Padre Redento Baranzano born Giovanni Antonio Baranzano (4 February 1590 – 23 December 1622) was an Italian Barnabite priest, astronomer and writer who wrote a pamphlet Uranoscopia (1617) which supported a Copernican sun-centric planetary system. He was forced by the church to retract his publication.
== Life and work ==
Baranzano was born in Serravalle Sesia to Pietro and Clara.

He studied at Crevalcuore, Vercelli, Novara and Milan. His education at Monz was in religion, philosophy, Latin, Greek, Hebrew, and Chaldaic.

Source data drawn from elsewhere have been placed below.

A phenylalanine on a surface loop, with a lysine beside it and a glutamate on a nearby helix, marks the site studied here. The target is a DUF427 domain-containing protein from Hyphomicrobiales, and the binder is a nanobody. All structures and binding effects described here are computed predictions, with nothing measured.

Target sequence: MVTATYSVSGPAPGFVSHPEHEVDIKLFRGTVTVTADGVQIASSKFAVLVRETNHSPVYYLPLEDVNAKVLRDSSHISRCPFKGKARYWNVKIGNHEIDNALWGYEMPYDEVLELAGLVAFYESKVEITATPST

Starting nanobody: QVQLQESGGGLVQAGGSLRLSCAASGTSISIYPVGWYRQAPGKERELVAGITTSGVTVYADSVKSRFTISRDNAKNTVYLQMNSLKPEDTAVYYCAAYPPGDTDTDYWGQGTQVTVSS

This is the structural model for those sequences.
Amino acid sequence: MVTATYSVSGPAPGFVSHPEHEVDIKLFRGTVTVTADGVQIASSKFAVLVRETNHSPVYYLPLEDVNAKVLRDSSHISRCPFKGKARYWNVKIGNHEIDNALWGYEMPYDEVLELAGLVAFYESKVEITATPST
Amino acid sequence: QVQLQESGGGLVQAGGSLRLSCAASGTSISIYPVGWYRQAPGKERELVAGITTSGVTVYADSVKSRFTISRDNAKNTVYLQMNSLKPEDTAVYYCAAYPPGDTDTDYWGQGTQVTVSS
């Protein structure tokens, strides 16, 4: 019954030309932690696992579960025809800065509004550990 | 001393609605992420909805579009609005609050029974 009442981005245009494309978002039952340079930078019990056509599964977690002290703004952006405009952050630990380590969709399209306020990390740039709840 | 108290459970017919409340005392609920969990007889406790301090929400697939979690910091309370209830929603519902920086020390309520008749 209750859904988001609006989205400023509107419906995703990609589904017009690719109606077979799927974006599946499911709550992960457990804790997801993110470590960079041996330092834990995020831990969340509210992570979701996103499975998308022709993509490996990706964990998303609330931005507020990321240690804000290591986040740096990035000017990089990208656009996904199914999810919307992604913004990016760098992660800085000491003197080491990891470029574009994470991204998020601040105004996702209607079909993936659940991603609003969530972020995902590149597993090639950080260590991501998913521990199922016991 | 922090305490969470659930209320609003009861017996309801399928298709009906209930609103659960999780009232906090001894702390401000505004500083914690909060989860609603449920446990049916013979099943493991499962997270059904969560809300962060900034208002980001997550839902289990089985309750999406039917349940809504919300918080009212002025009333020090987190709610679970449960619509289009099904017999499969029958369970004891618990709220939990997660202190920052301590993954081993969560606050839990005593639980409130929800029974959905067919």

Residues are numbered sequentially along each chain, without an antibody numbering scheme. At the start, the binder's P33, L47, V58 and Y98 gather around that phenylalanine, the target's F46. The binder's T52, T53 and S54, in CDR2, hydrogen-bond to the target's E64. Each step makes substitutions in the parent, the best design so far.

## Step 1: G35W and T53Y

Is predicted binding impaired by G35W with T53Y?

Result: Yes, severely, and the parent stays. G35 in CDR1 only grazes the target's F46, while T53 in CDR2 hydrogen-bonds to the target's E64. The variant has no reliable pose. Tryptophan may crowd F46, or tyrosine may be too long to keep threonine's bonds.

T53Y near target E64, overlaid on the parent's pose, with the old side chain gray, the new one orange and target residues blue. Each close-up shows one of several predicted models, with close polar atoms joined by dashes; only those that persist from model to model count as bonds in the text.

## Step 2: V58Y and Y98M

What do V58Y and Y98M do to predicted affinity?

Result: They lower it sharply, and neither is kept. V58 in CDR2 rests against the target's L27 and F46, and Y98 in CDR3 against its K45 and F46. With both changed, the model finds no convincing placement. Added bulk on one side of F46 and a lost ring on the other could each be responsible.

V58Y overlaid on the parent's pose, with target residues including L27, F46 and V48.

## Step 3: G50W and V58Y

He became a Barnabite on 11 March 1609 and took the name Redento. In 1615, he was posted by Ambrogio Mazenta to teach at Collège Chappuisien in Annecy. His primary activity was preaching against the Calvinists but he also began to examine scientific ideas. He corresponded with Francis Bacon, who told Baranzano, before anybody else, about his Novum Organum. He was also known to Galileo Galilei.

Baranzano published a note on physics Novae opiniones physicae (1619) but he is best known because of his tract on astronomy begun in 1617 which accepted a heliocentric view and opposed Aristotle's ideas. This book Uranoscopia seu De coelo was published in 1619 by Jean Pillehotte in Lyon.

He was called to Milan by the Archbishop and asked to make corrections to his writings. He wrote a tract to retract his ideas in Nova de motu terrae Copernican iuxta Summi Pontificis mentem disputatio (1618). He continued to be critical of the servile repetition of Aristotle's ideas.

After 1620, he went to teach at Montargis alongside Father Tobia Corona where he died two years later.